Among the most significant counter-sense words is the word “principal” in the financial sense. Is the amount of “principal” the amount actually advanced or invested by the creditor and received by the debtor to their own use and control? Or is it the amount that the debtor is required to agree that they owe regardless of the amount actually so received? Is the amount of principal a question of fact (a noun)? Or is it a question of agreement of parties – an adjective or opinion? By total amount, all debt everywhere in the world today depends on the answer to that question. By reason and logic it must be a question of objective fact. By practice virtually every financial contract in the world treats it a matter of agreement of parties.

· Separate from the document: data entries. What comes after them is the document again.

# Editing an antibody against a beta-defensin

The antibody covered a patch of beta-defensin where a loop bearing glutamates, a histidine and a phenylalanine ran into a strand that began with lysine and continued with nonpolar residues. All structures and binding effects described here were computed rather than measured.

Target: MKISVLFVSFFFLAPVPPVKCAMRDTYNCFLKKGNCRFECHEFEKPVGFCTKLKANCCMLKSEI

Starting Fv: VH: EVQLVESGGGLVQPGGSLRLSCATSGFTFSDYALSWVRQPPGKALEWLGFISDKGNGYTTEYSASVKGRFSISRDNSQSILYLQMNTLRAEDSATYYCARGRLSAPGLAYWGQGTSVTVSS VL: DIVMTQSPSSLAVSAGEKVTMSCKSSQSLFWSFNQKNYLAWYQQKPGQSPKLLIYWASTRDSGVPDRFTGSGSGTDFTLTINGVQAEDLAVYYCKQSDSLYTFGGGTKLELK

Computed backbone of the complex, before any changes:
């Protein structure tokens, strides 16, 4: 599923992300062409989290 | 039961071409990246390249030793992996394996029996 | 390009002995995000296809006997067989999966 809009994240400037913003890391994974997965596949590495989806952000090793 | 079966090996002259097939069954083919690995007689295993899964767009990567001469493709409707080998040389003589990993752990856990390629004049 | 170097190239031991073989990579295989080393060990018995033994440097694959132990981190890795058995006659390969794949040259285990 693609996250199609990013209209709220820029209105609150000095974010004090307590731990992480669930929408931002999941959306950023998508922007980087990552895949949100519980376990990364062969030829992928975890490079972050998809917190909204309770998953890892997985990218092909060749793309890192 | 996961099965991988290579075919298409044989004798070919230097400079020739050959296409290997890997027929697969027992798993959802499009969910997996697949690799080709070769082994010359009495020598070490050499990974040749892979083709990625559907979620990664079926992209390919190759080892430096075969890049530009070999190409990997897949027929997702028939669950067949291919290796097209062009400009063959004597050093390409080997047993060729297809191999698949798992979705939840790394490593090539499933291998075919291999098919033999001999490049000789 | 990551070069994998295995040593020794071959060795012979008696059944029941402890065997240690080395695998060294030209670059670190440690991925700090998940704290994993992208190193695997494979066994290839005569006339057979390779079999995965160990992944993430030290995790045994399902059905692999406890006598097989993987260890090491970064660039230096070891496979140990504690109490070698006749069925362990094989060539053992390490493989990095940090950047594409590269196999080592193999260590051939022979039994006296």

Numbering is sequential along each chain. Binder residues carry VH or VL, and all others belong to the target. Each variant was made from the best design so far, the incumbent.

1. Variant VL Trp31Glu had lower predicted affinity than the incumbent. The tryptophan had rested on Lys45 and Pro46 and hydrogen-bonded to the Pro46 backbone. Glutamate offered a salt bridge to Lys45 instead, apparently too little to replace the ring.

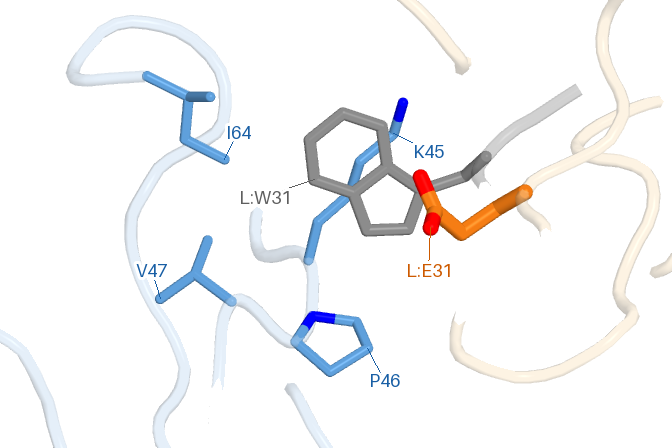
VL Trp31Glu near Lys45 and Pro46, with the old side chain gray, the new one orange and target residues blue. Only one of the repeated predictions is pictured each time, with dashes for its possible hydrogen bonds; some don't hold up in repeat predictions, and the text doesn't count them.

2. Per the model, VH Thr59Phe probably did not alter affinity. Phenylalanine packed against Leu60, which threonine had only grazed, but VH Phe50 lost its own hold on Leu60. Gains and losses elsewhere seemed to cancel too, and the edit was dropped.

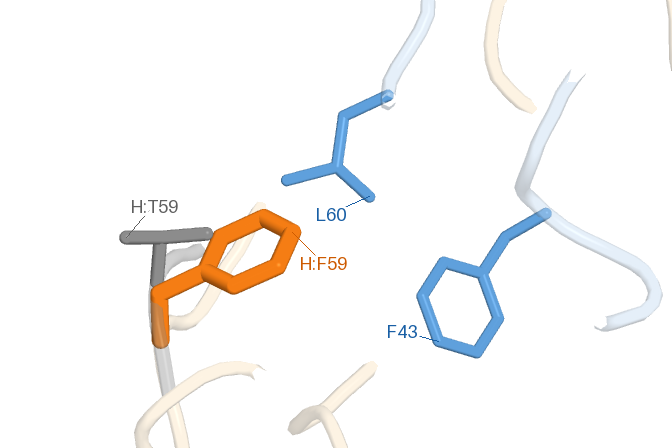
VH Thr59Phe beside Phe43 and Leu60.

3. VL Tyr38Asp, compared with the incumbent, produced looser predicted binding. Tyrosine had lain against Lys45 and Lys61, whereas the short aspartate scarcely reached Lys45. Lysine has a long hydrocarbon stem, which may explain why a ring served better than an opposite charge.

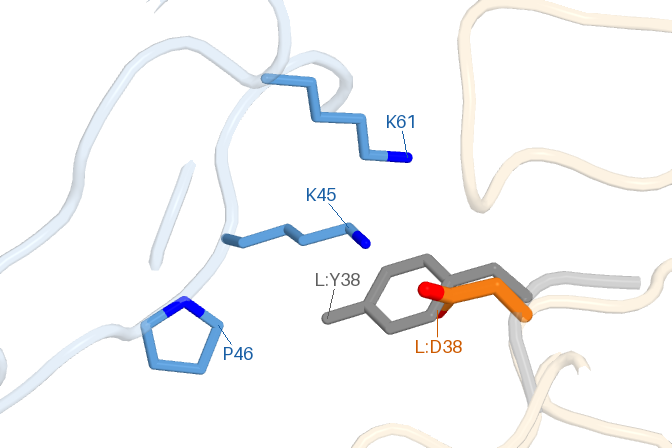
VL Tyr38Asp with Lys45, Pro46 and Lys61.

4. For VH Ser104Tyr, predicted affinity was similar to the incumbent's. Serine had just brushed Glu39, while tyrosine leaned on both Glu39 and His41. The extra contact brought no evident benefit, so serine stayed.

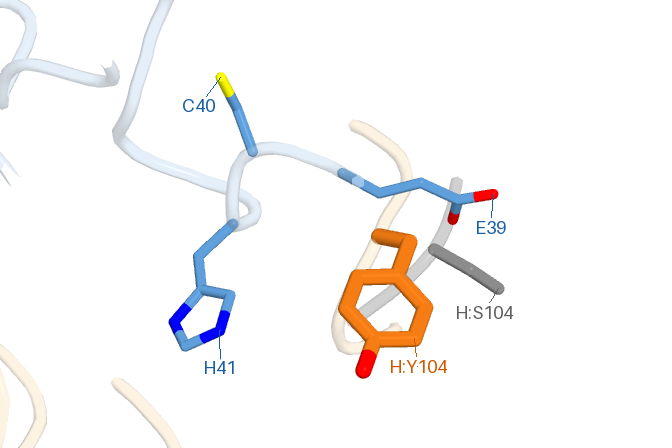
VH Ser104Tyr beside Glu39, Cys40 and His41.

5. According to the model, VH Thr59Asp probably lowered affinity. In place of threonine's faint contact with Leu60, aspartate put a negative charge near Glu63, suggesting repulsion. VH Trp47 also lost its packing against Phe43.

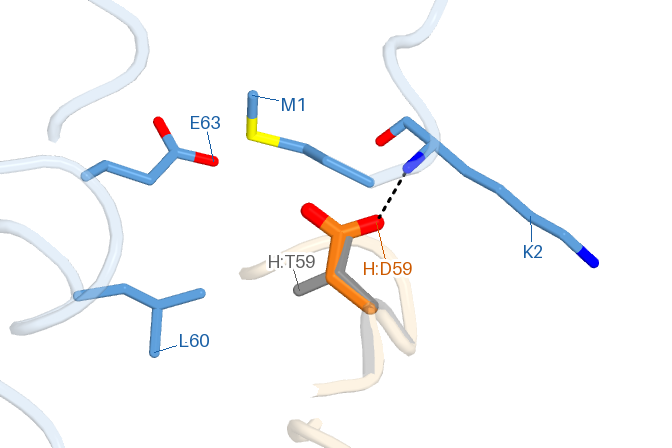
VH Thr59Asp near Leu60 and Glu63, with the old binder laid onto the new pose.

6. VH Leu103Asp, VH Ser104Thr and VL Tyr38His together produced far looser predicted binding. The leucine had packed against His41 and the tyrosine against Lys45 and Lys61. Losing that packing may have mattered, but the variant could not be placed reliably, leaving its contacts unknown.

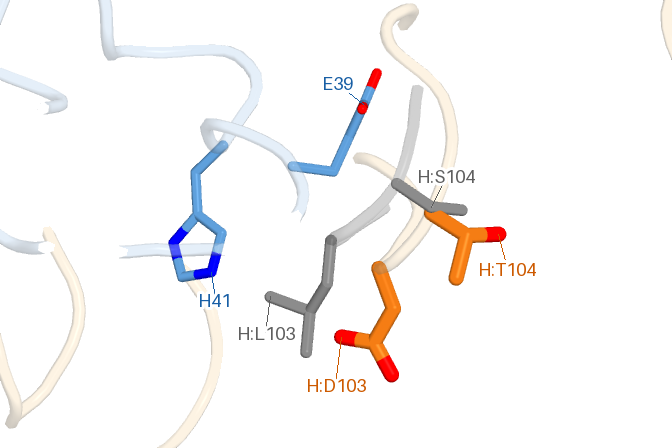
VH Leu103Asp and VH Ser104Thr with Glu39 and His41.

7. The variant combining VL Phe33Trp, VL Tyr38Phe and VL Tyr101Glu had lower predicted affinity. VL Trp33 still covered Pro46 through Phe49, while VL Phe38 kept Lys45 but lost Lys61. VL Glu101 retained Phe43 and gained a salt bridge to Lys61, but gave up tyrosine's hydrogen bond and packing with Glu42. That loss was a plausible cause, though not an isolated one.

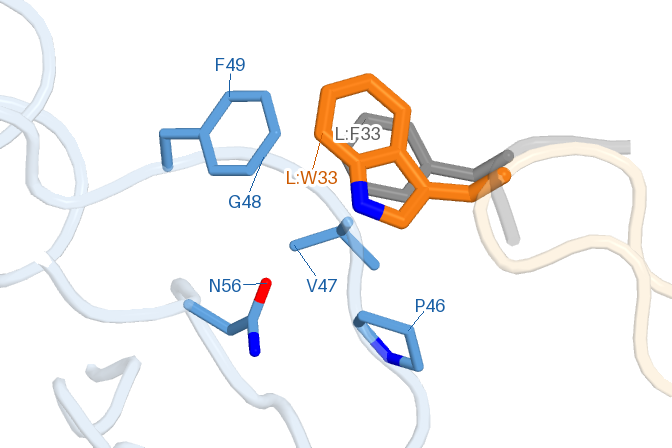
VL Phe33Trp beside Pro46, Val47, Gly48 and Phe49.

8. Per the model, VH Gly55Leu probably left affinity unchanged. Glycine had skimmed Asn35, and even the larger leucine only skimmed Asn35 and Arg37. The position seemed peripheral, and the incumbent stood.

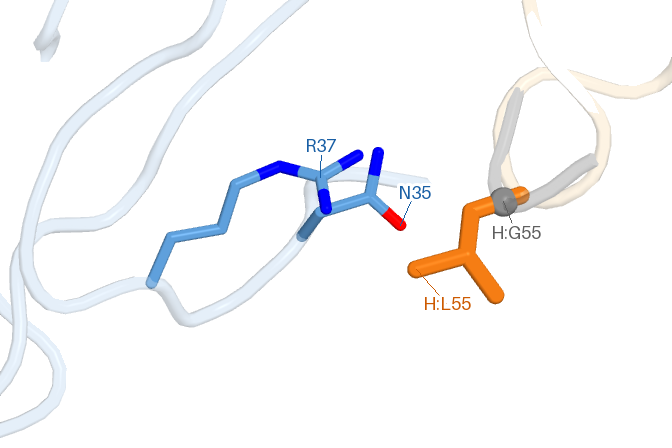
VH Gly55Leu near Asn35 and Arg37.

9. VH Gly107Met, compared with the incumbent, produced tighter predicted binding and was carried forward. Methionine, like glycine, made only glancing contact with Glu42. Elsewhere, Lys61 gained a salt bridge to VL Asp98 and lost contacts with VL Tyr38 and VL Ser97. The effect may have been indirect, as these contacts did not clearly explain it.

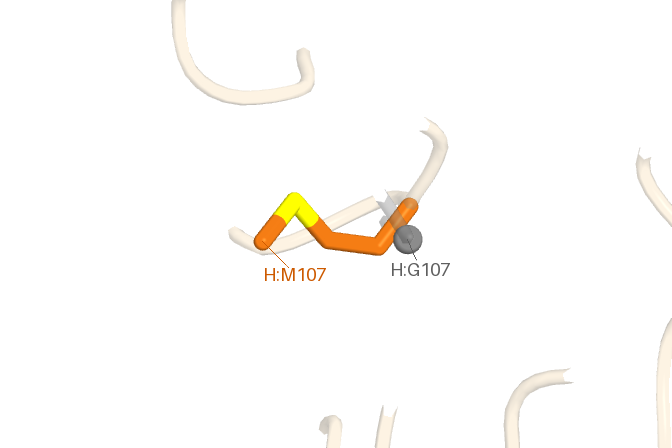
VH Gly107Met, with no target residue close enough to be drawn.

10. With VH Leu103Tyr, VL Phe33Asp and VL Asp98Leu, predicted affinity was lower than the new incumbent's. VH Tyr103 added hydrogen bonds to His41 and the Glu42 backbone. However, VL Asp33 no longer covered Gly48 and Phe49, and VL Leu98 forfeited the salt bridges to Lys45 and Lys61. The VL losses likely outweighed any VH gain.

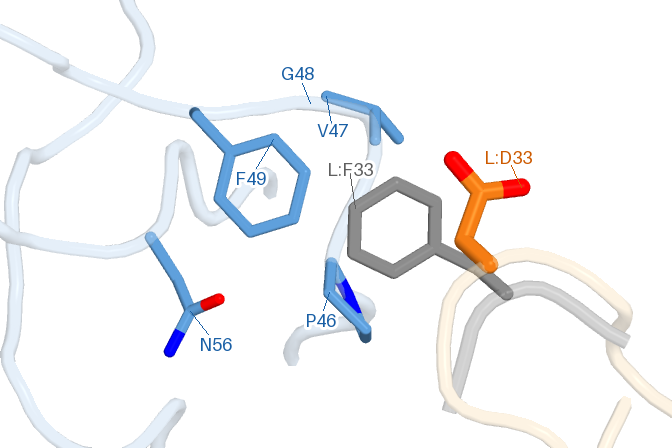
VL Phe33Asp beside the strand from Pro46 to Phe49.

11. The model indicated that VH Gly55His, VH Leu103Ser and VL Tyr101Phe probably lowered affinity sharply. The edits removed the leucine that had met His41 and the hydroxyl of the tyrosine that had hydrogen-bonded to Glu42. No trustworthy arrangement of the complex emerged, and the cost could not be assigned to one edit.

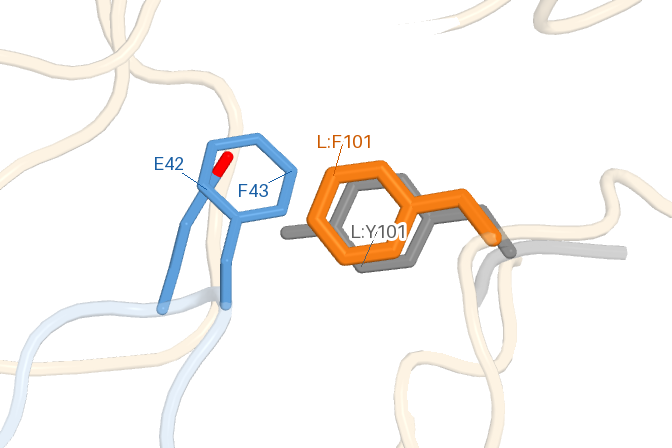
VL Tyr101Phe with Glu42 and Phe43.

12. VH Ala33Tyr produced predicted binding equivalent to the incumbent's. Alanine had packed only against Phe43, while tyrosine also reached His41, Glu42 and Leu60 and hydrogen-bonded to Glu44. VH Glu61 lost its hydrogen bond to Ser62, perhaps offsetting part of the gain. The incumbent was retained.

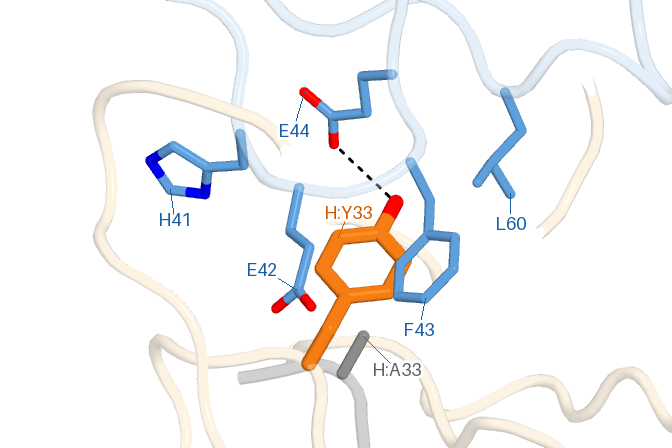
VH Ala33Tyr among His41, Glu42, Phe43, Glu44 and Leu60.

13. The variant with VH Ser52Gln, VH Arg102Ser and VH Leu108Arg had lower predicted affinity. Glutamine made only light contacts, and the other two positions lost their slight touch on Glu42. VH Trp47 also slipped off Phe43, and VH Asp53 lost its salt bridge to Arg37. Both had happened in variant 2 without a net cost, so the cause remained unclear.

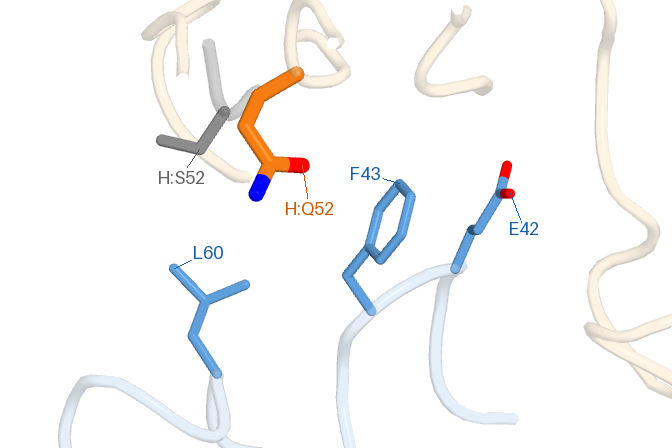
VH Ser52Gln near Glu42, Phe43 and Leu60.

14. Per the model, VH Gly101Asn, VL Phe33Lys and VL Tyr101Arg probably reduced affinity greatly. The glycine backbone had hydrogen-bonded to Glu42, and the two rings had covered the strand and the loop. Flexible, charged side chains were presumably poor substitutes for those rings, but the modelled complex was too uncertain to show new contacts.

“I will loan you $100,000 at 30% provided that you give me a security that claims that I loaned you $130,000 at 6%, plus an unregistered side agreement for a $30,000 kick-back to me.” Going back about just ten years, without that cognitive sleight-of-hand all the debt in the world exactly disappears.
Your short story correctly identifies language as the central issue but you have assumed that the essential aspect is the assignment of bogus meanings that cannot be changed once so applied, while I think that the larger reality is defined by “counter-sense” words that function as “oscillating contradictions” that flip between nouns and adjectives according to the (unconscious) needs of the decider. Hope it helps. Tim.
Haha, this is great, I loved it!
So, at one time they all had the Flu. But since they “flew” away from the tyranny, no one has the Flu anymore.
LOL… just having a little fun with words here.
Thank you for this wonderful story that tells it all. Words are a gift to mankind that are to be used with great care. They have great power and influence and therefore must not be misused. No one has the authority to own a wordor decide how a word is to be used or whether or not a word is to be used. I love the “happy” ending.
This would make a great episode of The Outer Limits or The Twilight Zone. Why are there no shows like this anymore?
I found this story after reading about the UK government’s new guidelines on usage of the exclamation mark!
I’m not sure whether I enjoyed your story more or Timothy Maddon’s proclivity to be “profoundly insulted”! Truly you are both masters of the dark arts of satire.